等到桐吾喝了藥,表情顯而易見的舒緩下來後,在場四人都終于放下心來,柴宮晃便先行離開了。
烏亞彌掩着嘴打了個綿長的哈欠,和小審神者差不多的年紀,在風雪裡疾馳而歸又堅持着陪了好友很久,此刻倦意如潮水般襲來,讓她的眼皮沉沉。
可她非賴着不走,腦袋一點一點的,抱着好友的手臂,将下巴搭在她肩頭,她像隻守着珍寶的龍,又像隻困倦的貓兒般賴在好友身邊,整個人軟綿綿地貼着對方。
加州清光從剛才被推開後就一直安靜地待在一旁,像一抹無聲的影子。他不清楚貿然幹涉記憶的走向會造成什麼後果,所以幹脆就先靜觀其變。
彌小姐安靜下來之後,加州清光才發覺,年幼時期的她和後來在本丸見到的她判若兩人。
眼前的彌小姐,熱烈得像一簇不熄的火,驕傲得近乎肆無忌憚,連困倦時摟着好友的姿勢都帶着不容拒絕的霸道。
如果不是親眼所見,他幾乎無法将此刻鮮活明亮的少女,與後來那個死氣沉沉、磨平棱角模仿主人的影子聯系在一起。
過去,到底發生了什麼?
他這樣想着,目光卻不受控制地落在烏亞彌緊摟着的審神者的手上。
彌小姐抱着主人的手臂還不夠,指尖還勾着審神者的袖口,像貓科動物圈地盤般無聲宣告某種獨占權。
他也想這樣抱着主人呢……
或許是目光停留得久了一點,烏亞彌原本半阖的眸子倏然睜開,眼底那抹困倦的柔軟瞬間褪去,取而代之的是某種野獸護食般的銳利。
少女微微偏頭,從肩側露出一雙冷冰冰的眼睛,危險地眯起來,不悅地瞪了他一眼,像是警告。

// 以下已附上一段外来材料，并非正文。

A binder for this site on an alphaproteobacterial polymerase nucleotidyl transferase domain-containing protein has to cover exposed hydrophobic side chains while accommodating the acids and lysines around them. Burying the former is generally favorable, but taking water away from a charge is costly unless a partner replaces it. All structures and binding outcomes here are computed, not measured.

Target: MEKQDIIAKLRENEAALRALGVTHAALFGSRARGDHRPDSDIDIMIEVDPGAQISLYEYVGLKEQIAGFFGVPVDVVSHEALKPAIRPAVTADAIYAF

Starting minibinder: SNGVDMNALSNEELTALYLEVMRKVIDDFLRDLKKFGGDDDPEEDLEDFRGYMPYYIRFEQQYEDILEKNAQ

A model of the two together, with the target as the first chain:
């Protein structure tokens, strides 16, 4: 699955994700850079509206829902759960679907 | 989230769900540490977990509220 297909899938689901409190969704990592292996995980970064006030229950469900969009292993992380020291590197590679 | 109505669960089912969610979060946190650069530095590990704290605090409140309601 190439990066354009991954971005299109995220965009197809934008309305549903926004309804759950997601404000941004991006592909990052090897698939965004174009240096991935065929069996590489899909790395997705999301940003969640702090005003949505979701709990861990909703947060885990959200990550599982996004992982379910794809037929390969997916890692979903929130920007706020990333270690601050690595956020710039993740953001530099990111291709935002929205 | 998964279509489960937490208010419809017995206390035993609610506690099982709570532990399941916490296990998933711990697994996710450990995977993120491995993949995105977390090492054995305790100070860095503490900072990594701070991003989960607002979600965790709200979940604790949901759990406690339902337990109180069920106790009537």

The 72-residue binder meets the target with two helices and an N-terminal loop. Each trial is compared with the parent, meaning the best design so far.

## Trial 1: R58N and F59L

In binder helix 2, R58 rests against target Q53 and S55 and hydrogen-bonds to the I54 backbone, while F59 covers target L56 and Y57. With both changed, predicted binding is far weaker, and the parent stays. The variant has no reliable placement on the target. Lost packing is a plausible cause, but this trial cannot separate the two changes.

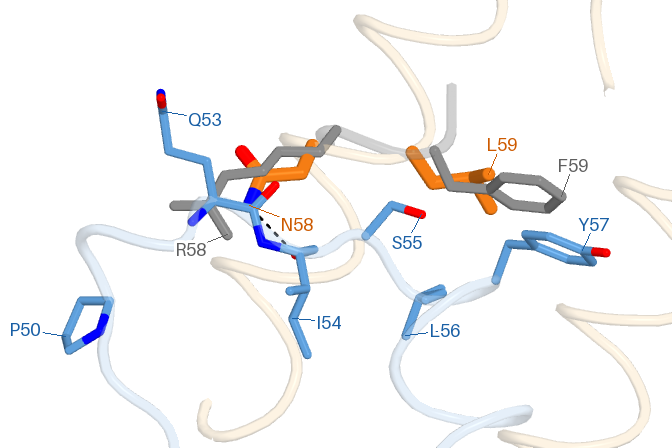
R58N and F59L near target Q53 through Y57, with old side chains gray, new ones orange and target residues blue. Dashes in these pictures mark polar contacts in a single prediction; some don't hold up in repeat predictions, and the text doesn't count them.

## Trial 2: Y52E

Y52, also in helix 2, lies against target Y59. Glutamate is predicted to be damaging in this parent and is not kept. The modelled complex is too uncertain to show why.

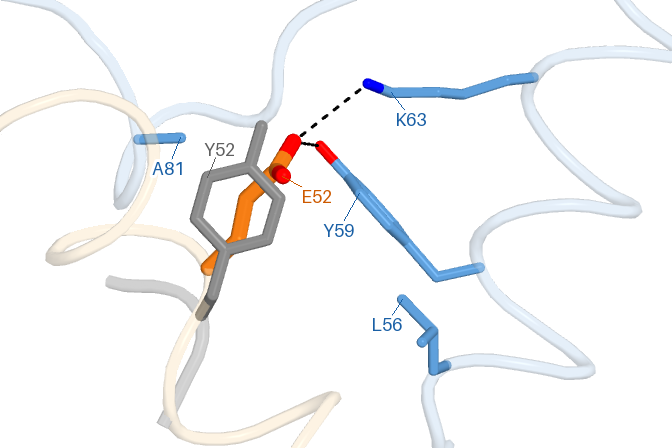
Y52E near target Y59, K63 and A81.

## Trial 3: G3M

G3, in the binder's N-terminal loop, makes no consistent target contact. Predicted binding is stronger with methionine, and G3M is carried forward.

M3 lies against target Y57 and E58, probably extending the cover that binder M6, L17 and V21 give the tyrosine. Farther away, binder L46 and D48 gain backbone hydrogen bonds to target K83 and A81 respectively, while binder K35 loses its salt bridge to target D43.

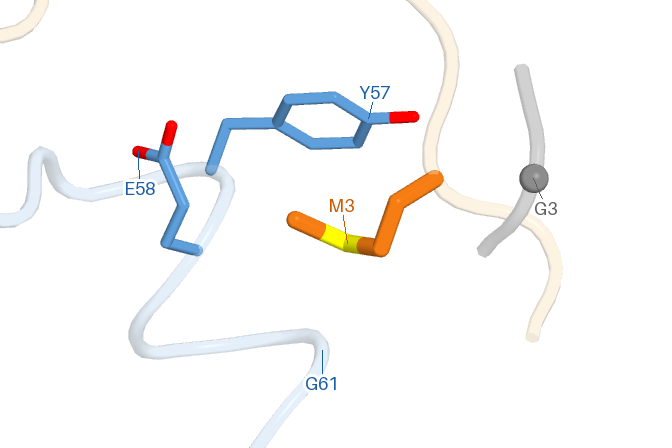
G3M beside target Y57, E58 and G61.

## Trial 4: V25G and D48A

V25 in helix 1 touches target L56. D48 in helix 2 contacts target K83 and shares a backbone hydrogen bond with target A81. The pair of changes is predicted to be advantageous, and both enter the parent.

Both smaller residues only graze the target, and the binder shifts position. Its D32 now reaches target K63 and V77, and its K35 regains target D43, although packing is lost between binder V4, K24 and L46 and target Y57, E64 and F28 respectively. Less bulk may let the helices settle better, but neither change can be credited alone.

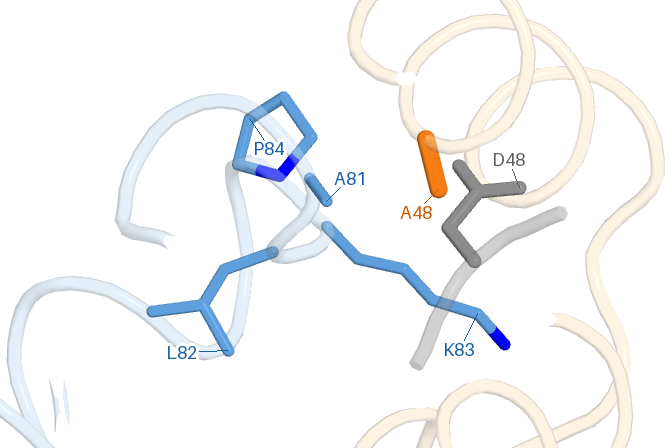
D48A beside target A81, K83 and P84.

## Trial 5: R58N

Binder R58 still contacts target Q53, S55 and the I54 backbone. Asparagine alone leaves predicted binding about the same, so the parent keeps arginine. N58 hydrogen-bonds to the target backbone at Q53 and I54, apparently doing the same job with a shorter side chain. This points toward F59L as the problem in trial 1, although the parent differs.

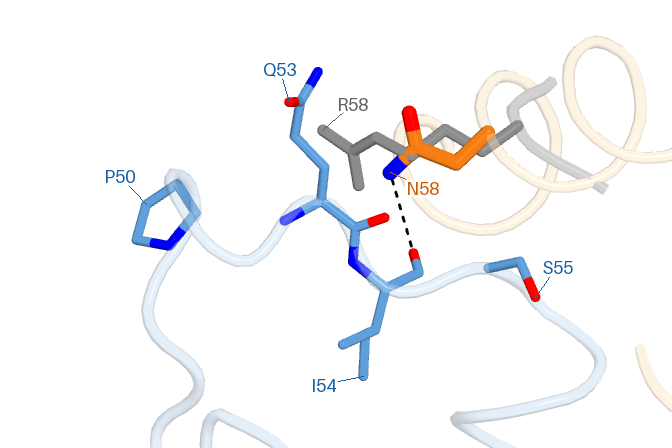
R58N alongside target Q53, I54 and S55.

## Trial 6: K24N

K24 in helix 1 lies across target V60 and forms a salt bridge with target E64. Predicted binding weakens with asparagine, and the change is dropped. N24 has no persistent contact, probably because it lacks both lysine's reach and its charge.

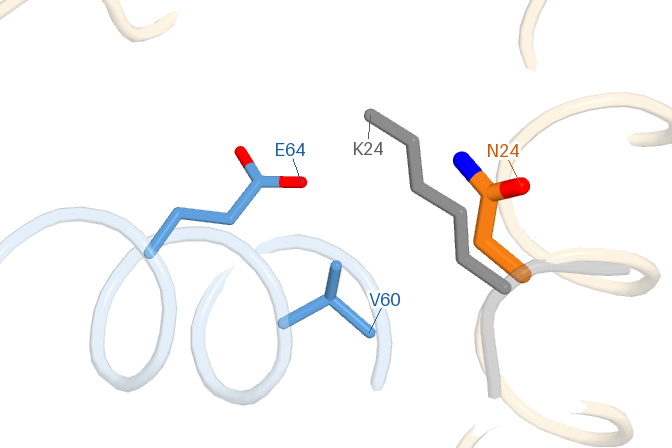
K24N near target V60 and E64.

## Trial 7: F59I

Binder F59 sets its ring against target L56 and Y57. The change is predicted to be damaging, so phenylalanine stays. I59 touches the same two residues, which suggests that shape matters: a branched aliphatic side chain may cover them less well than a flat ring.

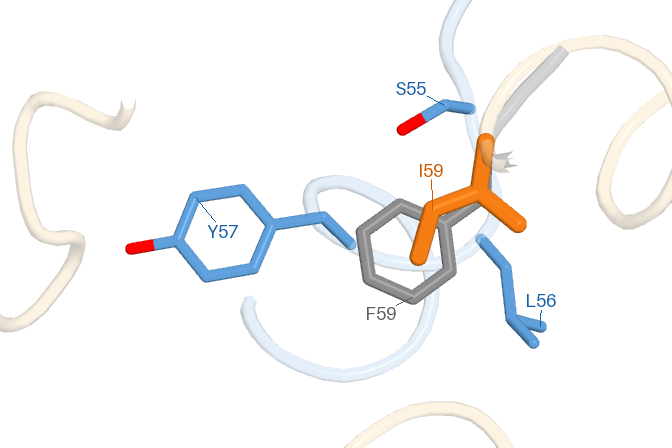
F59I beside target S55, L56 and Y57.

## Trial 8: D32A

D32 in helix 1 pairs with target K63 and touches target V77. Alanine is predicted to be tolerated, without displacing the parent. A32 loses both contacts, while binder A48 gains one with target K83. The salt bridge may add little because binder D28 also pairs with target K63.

然後,她将好友的手摟得更緊了一些,整個人如同宣誓主權般貼得更近,甚至挑釁般用臉頰蹭了蹭審神者披在身後的發絲,呼吸間都是熟悉的熏香味道。
“怎麼了?”小審神者察覺到手臂上的異樣,在給弟弟捂好被子後回過頭,用疑惑的眼神看着她,卻沒有抽回手。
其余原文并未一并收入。